▸ **Exercise brief**: Look through the data below for the line with "Analyst: All structures", and transcribe it exactly together with each line after it up to and including the line with "Analyst: Yes, much". Give nothing else.

[Stored items from a collection]
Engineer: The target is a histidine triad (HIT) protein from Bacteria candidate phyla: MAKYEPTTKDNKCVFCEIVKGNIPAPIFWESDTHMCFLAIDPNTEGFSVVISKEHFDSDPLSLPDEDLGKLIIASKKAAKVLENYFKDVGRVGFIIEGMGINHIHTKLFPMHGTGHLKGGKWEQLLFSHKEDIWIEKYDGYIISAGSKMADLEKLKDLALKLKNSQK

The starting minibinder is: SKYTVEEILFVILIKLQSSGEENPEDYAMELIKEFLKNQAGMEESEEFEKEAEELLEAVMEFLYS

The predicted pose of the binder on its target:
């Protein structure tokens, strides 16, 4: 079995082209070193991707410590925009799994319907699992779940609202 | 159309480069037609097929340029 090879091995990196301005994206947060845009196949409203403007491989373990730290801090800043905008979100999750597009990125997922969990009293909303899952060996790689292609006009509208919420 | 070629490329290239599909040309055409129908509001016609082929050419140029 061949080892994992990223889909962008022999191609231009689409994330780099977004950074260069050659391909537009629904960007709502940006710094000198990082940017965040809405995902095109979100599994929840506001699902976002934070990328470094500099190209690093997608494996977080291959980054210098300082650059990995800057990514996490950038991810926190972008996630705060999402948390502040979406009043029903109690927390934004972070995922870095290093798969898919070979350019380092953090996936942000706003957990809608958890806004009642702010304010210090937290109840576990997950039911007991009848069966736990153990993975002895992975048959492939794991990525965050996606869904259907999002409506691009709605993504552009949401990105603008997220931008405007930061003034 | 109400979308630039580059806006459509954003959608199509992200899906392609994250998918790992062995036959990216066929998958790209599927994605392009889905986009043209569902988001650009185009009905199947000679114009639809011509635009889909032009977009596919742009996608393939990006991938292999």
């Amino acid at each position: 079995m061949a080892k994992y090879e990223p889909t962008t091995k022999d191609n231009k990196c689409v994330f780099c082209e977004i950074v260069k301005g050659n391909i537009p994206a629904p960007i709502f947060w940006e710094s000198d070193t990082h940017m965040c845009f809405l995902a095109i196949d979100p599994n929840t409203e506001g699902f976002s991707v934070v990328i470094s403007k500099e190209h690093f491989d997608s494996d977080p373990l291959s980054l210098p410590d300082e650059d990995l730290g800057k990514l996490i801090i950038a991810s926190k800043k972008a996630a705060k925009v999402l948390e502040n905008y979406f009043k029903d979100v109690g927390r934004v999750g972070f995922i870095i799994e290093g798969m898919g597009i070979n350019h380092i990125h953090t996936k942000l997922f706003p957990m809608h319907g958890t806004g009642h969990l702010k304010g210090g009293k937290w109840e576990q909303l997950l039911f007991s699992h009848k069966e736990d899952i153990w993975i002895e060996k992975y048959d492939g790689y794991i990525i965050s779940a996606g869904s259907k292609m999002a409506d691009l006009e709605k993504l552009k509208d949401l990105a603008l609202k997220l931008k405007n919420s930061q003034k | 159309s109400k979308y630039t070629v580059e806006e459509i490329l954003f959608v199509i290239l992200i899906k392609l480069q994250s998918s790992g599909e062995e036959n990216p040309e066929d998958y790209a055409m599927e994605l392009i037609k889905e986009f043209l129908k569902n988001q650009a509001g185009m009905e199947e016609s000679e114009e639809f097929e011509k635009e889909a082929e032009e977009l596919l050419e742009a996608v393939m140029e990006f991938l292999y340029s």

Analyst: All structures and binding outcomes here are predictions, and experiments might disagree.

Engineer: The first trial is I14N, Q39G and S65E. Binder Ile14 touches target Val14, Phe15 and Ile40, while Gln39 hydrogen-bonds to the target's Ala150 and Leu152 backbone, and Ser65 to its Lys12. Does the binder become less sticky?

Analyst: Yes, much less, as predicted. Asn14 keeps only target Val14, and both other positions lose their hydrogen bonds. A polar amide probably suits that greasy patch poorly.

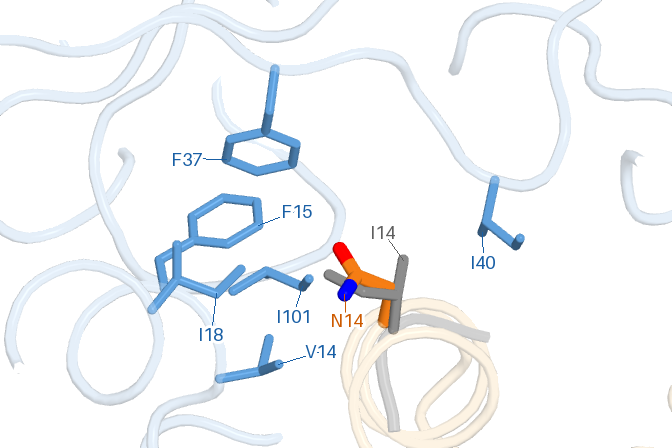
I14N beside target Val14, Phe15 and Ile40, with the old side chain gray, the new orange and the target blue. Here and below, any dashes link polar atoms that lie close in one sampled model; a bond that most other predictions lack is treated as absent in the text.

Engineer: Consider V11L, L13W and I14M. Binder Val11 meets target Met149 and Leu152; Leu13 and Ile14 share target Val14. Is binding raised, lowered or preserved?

▸ **Completed task**:
Analyst: All structures and binding outcomes here are predictions, and experiments might disagree.

Engineer: The first trial is I14N, Q39G and S65E. Binder Ile14 touches target Val14, Phe15 and Ile40, while Gln39 hydrogen-bonds to the target's Ala150 and Leu152 backbone, and Ser65 to its Lys12. Does the binder become less sticky?

Analyst: Yes, much less, as predicted. Asn14 keeps only target Val14, and both other positions lose their hydrogen bonds. A polar amide probably suits that greasy patch poorly.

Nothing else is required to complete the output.